W tym roku o partii decydującej nie mogło być mowy, bo świetnie dysponowany Williams od razu narzucił swoje warunki gry. Nawet gdy zawodziło punktowanie, to Walijczyka ratowały dobre odstawne. Lisowskiego nic nie ratowało i szybko zaczął tracić nadzieję. Williams wygrał pierwszego, szarpanego frejma, a potem brejkami 52 i 74 odskoczył na 3:0. Lisowski największe szanse miał w partii czwartej, ale zaprzepaścił szansę słabą odstawną. Do przerwy Williams prowadził więc 4:0, po przerwie podwyższył brejkiem 68 na 5:0 i w zasadzie mecz był rozstrzygnięty. Ostatnia partia była już bardzo szarpana, snookerzyści wbili w niej w sumie 80 punktów, więc wiele czerwonych było wbijanych pojedynczo, bez potwierdzenia kolorem. Frejm rozstrzygnął się na kolorach, które od brązowej do różowej wbił walijski snookerzysta i w łatwy sposób awansował do finału.

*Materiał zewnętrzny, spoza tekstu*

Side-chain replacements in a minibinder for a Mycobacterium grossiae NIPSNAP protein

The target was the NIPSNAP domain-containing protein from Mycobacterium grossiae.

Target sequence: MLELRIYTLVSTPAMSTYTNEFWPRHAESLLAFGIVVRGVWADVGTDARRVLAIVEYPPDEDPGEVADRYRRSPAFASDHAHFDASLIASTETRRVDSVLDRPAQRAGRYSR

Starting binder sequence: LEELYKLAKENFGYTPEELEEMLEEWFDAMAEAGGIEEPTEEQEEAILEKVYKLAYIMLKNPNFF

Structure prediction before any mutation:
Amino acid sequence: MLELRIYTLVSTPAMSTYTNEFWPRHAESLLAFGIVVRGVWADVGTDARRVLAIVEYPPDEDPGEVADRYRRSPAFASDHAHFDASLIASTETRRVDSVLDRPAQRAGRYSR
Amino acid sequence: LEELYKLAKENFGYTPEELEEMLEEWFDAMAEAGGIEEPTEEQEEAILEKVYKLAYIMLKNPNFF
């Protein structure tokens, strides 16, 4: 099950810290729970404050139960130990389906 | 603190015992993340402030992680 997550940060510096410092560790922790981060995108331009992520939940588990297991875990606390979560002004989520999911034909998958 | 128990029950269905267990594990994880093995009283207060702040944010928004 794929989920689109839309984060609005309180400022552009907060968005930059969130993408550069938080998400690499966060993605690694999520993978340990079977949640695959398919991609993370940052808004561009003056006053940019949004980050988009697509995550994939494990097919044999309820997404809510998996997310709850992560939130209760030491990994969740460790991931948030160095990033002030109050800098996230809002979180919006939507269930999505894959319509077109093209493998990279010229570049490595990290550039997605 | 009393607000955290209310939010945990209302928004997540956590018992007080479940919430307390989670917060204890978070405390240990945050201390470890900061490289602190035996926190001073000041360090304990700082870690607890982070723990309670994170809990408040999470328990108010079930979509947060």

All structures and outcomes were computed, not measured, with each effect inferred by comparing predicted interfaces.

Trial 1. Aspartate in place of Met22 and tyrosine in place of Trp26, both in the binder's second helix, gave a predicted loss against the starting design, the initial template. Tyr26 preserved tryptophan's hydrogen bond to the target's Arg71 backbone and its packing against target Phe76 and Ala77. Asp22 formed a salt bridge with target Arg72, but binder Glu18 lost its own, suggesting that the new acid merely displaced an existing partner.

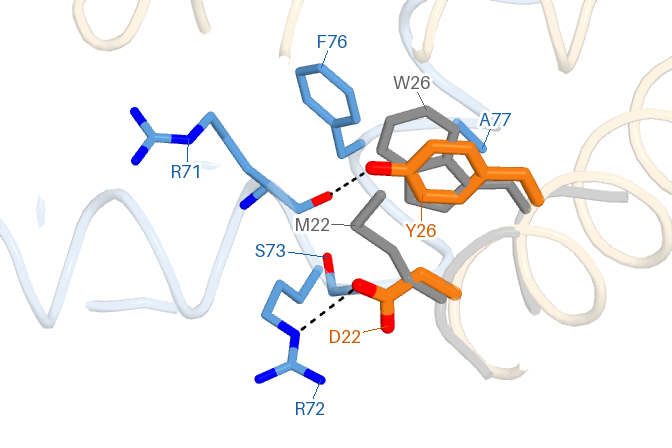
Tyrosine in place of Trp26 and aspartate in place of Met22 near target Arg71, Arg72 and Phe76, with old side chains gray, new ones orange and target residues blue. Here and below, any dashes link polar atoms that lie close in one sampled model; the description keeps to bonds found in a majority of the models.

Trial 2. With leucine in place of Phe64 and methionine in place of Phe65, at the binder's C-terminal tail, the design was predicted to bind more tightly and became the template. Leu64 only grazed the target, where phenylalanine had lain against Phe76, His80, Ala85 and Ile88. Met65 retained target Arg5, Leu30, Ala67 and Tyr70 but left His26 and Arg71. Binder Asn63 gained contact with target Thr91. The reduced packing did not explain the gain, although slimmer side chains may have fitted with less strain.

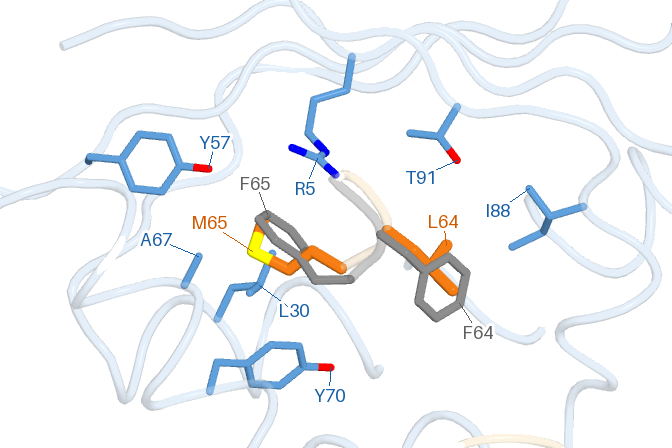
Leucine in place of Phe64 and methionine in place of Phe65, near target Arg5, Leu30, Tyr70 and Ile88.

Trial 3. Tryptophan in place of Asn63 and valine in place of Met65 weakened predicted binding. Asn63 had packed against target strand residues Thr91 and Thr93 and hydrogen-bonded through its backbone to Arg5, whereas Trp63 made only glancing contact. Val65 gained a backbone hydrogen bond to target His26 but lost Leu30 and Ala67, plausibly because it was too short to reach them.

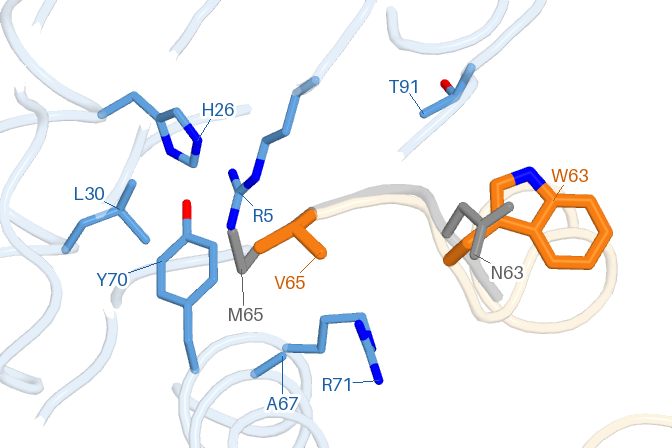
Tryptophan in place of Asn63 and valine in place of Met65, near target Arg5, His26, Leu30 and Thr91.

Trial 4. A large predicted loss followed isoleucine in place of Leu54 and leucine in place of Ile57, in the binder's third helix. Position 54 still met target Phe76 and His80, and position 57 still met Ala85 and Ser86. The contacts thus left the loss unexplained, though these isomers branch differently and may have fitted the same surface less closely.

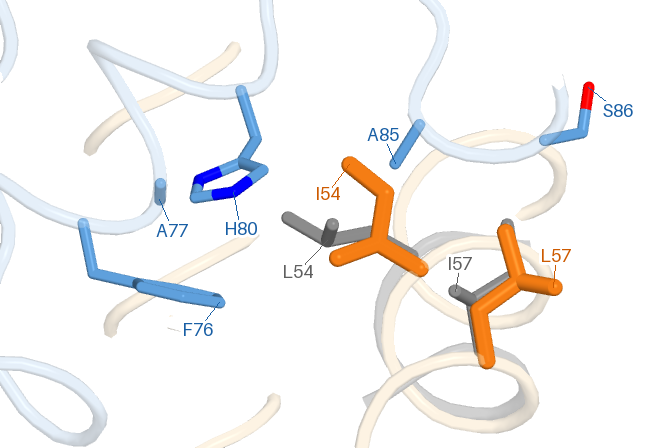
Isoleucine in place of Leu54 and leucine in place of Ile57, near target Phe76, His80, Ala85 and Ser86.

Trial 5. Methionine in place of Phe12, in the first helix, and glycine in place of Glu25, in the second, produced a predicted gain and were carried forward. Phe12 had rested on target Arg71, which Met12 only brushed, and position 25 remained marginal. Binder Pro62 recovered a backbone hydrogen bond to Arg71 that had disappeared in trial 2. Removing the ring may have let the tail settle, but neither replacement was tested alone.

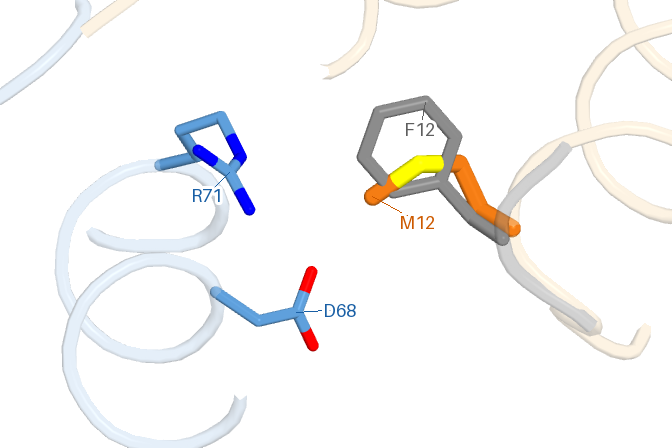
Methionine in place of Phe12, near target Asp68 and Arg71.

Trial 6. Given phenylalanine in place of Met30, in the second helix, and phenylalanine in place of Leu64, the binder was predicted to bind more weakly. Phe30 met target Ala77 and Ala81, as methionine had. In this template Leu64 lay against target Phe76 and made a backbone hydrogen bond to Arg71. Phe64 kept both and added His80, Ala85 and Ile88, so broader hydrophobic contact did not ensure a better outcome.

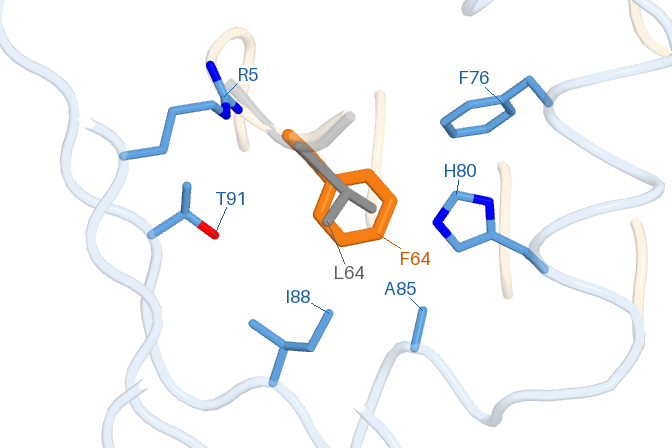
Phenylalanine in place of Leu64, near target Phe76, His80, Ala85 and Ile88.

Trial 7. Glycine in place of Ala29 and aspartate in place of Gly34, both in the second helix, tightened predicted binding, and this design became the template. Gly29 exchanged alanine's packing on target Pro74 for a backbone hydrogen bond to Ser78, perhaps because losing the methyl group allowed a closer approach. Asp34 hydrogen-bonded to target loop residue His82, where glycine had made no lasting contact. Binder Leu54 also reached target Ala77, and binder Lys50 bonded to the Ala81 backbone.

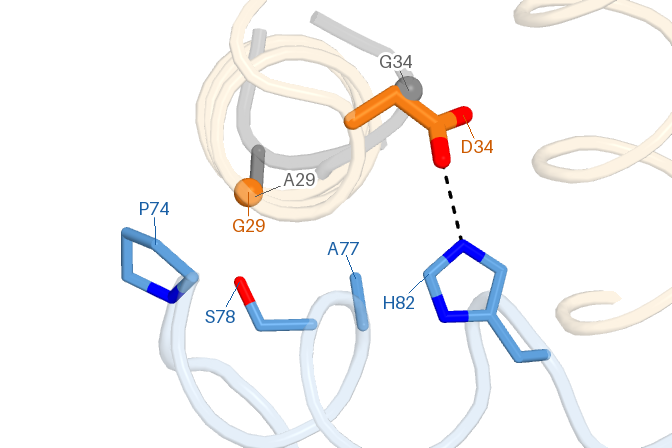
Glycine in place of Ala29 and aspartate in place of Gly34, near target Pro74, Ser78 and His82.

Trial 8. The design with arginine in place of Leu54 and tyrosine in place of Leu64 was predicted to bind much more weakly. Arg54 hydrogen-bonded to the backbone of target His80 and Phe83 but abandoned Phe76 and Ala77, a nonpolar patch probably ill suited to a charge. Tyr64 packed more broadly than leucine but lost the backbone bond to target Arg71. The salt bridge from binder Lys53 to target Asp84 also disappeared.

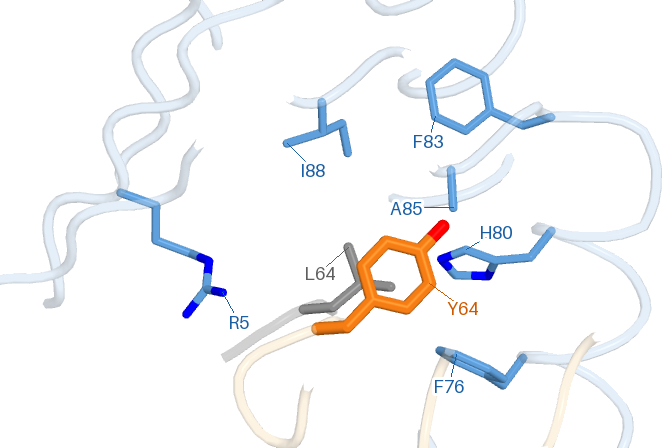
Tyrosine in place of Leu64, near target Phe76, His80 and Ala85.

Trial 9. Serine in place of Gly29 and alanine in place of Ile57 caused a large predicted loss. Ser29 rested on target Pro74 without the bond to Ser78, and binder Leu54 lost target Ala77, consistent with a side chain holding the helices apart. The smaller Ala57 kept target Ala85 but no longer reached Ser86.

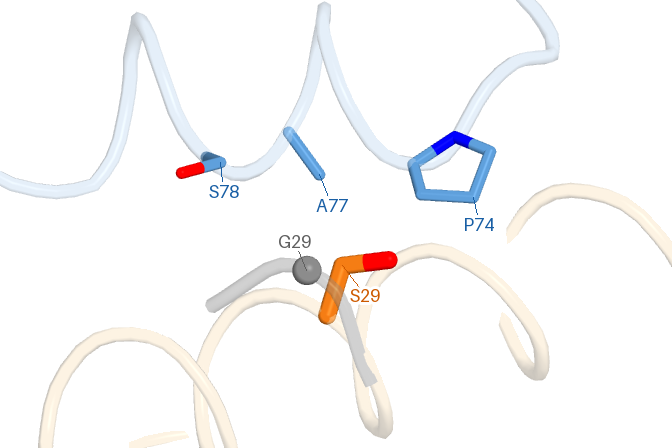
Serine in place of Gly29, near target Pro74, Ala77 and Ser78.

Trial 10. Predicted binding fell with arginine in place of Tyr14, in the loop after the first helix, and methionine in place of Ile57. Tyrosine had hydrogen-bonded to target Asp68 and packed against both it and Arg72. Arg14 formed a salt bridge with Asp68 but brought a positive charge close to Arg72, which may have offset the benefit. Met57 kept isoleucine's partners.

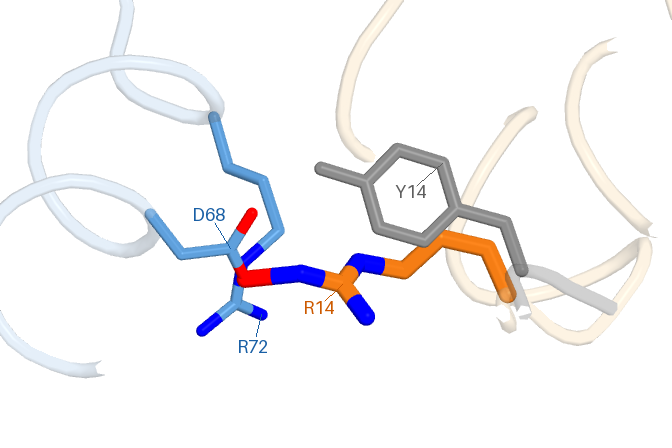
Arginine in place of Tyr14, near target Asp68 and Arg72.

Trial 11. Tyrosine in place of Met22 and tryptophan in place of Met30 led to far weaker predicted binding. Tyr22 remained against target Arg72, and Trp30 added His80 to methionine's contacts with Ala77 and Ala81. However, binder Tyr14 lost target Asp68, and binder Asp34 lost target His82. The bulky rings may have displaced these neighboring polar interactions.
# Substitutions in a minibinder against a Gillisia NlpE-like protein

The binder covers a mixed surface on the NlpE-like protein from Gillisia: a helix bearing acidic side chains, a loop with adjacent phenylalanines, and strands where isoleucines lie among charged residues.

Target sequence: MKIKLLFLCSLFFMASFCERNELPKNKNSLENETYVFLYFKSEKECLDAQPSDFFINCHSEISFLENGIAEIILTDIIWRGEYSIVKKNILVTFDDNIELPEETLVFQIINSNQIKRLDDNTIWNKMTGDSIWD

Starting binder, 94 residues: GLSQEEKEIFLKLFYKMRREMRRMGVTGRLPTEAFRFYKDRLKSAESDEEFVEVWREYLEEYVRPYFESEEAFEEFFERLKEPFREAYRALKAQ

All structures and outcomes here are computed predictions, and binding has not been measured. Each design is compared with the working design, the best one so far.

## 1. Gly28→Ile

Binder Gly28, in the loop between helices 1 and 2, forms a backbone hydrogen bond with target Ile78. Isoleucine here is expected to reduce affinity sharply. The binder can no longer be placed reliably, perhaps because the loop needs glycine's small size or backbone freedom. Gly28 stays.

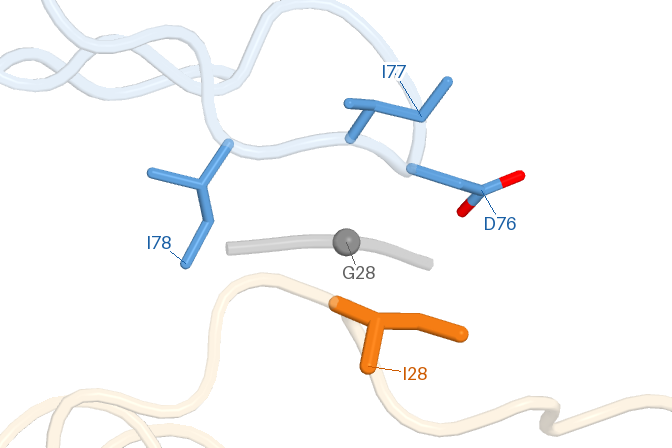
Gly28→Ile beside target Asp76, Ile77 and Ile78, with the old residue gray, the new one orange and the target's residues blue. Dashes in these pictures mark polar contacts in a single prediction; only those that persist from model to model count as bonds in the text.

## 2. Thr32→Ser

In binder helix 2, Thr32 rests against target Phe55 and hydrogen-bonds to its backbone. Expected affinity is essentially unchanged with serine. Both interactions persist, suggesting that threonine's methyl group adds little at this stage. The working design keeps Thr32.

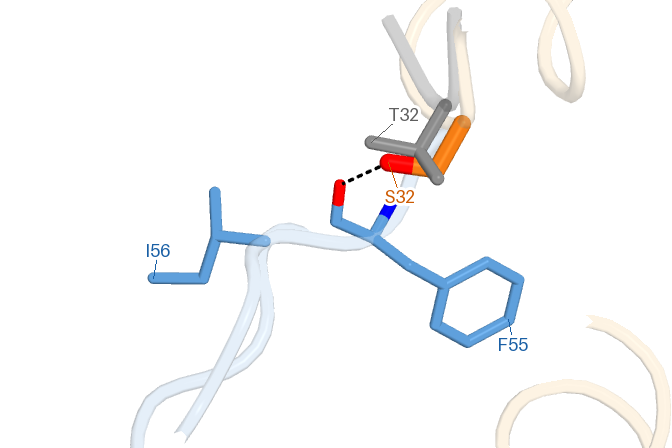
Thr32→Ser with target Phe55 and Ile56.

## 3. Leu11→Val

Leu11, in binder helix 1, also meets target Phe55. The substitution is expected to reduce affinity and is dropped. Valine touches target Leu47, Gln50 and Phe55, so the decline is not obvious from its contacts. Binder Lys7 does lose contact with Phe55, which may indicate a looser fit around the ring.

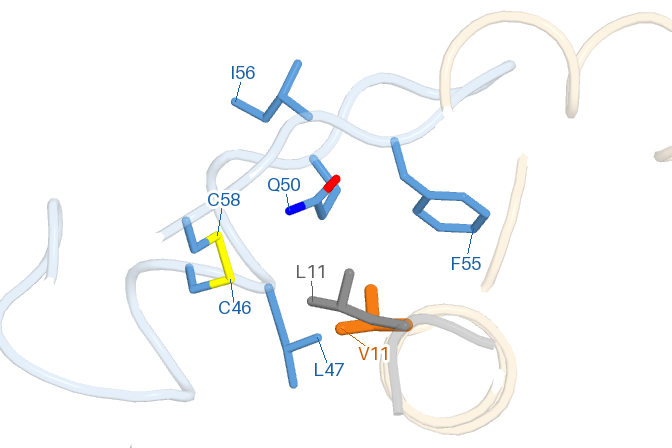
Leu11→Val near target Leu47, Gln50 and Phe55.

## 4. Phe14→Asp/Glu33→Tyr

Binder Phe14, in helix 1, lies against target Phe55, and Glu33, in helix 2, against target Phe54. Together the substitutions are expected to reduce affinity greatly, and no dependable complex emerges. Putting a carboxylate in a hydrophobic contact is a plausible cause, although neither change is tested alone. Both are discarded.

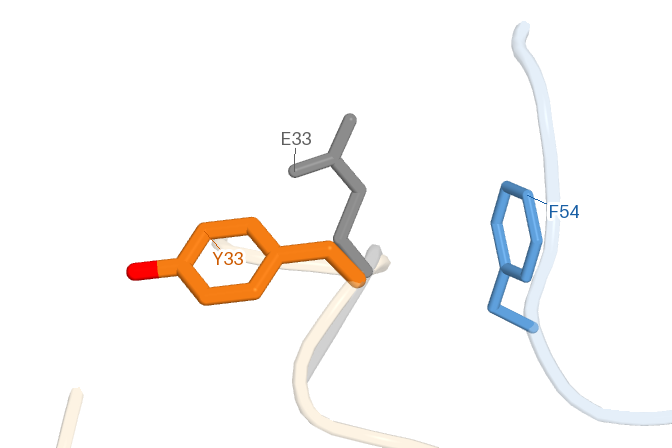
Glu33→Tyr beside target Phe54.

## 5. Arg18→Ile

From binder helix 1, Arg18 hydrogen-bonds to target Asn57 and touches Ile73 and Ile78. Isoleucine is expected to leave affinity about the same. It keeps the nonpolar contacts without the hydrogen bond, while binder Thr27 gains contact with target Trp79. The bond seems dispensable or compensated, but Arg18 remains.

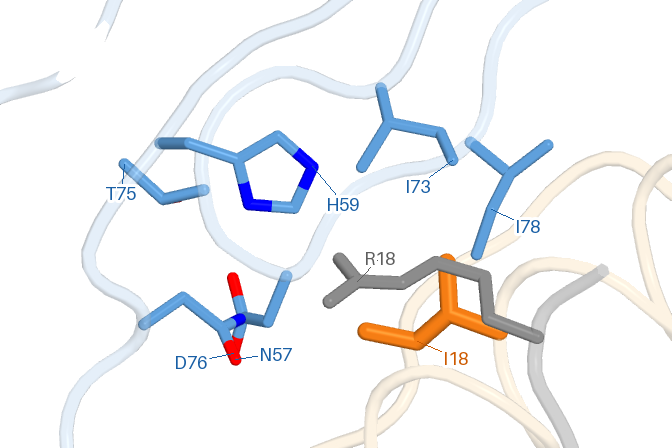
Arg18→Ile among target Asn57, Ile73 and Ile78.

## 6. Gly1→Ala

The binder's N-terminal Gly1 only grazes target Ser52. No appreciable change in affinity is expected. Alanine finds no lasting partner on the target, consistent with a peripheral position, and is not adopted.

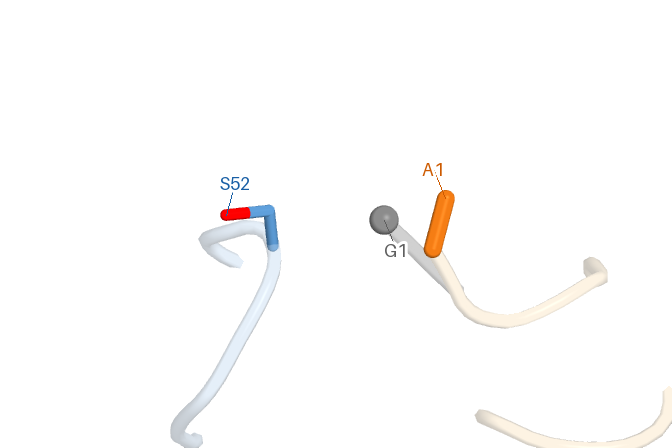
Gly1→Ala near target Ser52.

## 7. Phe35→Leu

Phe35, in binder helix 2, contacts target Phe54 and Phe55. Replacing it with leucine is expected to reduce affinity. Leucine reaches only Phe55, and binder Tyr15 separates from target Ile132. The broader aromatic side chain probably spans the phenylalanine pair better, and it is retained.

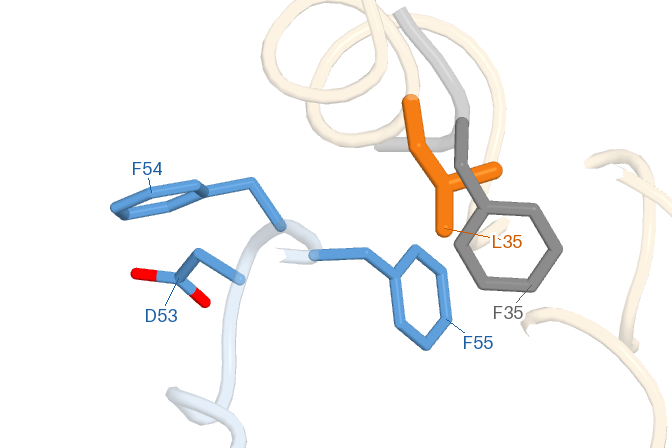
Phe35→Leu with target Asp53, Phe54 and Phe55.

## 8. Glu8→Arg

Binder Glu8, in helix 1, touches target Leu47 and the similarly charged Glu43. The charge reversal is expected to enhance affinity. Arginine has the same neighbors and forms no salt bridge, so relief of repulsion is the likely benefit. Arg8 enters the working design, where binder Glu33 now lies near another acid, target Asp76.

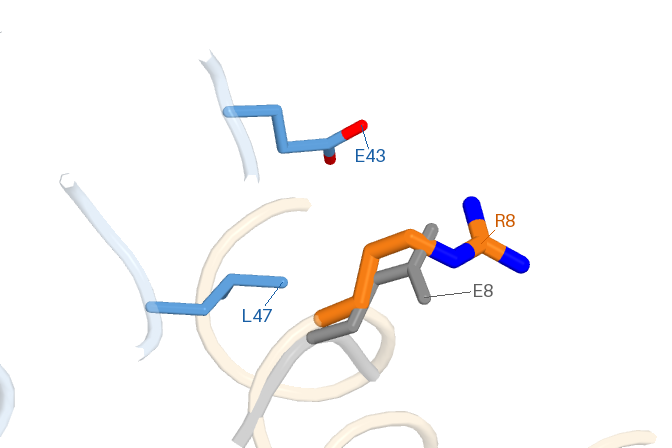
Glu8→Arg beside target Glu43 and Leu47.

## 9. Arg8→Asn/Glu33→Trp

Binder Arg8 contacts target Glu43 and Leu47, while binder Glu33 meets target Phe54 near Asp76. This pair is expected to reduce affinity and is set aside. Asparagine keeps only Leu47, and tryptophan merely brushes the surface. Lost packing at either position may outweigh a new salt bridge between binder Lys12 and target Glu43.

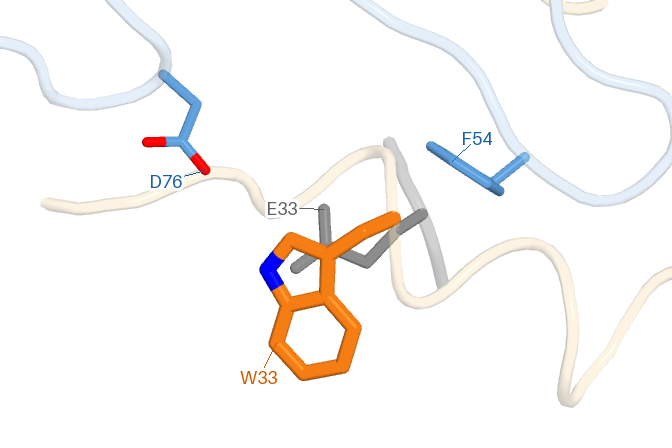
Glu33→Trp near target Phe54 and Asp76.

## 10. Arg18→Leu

W drugim półfinale Judd Trump nadspodziewanie łatwo pokonał 6:1 Stuarta Binghama. Wynik jest zaskakujący, bo w dwóch poprzednich meczach Trump bardzo się męczył i musiał zawsze odrabiać straty i mecze wygrywał dopiero w partiach decydujących. Bingham z kolei odnosił do tej pory w turnieju przekonujące zwycięstwa i wbijał dużo wysokich brejków. W meczu z Trumpem jednak w ogóle nie przypominał samego siebie, popełniając za dużo błędów i wbijając w konsekwencji zbyt niskie brejki. W sumie w całym meczu Bingham wbił tyle punktów, że w sprzyjających okolicznościach starczyłoby na wygranie trzech lub czterech frejmów, ale w kluczowych fragmentach poszczególnych partii prędzej czy później Trump wykorzystywał jego błędy. Brejki 58, 87, 59, 50 i 58 Trumpa może olbrzymiego wrażenia nie robią, ale były wystarczające do zapisania pięciu frejmów na swoim koncie i przechylenia szali zwycięstwa na swoją stronę. Wyniku nie mogło nawet zmienić 93-punktowe podejście Binghama w trzeciej partii. Trump wygrywając w międzyczasie szarpanego frejma na kolorach zapewni sobie w sumie sześć zwycięskich partii, które dały mu awans do finału Masters 2023.